## [Activity]
Scan the lines below and report each one containing "pose" by copying it.

___

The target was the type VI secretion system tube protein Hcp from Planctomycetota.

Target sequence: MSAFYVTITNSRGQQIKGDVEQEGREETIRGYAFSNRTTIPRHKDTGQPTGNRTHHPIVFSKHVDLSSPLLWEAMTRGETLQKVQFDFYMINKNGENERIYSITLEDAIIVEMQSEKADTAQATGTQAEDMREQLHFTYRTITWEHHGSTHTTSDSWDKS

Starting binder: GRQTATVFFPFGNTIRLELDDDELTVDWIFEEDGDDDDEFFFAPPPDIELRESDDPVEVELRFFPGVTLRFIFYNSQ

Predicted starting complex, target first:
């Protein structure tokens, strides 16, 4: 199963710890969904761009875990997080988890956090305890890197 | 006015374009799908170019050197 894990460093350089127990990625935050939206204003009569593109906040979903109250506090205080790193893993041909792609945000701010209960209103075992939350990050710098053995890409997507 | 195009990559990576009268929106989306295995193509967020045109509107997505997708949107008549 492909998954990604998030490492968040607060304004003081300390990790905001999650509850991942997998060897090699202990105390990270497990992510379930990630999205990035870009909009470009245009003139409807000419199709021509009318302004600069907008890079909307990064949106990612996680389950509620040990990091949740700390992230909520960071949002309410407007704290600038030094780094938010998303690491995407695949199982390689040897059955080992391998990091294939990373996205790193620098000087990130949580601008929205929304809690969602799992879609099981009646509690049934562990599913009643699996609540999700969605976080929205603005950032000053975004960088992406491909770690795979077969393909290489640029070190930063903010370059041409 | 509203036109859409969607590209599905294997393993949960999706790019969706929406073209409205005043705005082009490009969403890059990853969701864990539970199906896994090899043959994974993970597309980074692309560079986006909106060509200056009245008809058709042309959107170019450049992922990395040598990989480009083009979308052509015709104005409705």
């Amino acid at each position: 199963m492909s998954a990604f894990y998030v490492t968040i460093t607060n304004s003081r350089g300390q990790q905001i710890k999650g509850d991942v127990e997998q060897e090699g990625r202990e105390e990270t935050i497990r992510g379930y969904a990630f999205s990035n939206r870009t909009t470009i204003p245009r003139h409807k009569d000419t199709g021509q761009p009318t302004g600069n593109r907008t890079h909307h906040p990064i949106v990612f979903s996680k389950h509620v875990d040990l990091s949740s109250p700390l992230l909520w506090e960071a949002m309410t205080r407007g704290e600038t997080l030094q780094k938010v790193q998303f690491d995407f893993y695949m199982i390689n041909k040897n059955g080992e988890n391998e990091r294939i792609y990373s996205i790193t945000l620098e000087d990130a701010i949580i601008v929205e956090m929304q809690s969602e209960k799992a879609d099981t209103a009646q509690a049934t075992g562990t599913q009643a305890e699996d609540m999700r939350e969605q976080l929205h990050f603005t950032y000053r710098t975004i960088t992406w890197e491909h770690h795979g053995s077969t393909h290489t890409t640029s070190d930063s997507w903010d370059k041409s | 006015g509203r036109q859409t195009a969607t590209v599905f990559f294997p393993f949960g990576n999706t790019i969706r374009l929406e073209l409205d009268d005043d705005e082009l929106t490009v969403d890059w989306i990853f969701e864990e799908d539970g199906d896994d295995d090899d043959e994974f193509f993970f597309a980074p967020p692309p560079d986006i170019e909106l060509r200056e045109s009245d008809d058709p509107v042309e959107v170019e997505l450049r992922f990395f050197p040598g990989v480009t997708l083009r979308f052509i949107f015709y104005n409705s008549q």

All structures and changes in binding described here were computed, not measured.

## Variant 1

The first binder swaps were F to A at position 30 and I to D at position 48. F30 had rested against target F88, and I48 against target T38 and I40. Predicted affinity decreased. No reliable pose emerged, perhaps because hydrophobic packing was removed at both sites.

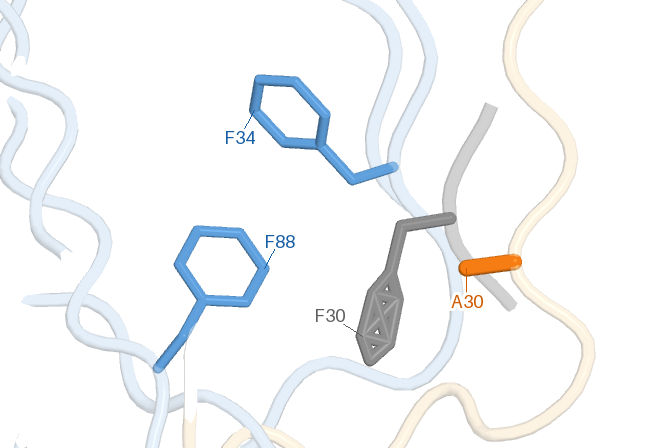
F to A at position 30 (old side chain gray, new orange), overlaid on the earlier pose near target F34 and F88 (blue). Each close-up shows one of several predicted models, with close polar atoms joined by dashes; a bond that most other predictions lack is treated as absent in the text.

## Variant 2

___

## [Solved problem]
The first binder swaps were F to A at position 30 and I to D at position 48. F30 had rested against target F88, and I48 against target T38 and I40. Predicted affinity decreased. No reliable pose emerged, perhaps because hydrophobic packing was removed at both sites.
F to A at position 30 (old side chain gray, new orange), overlaid on the earlier pose near target F34 and F88 (blue). Each close-up shows one of several predicted models, with close polar atoms joined by dashes; a bond that most other predictions lack is treated as absent in the text.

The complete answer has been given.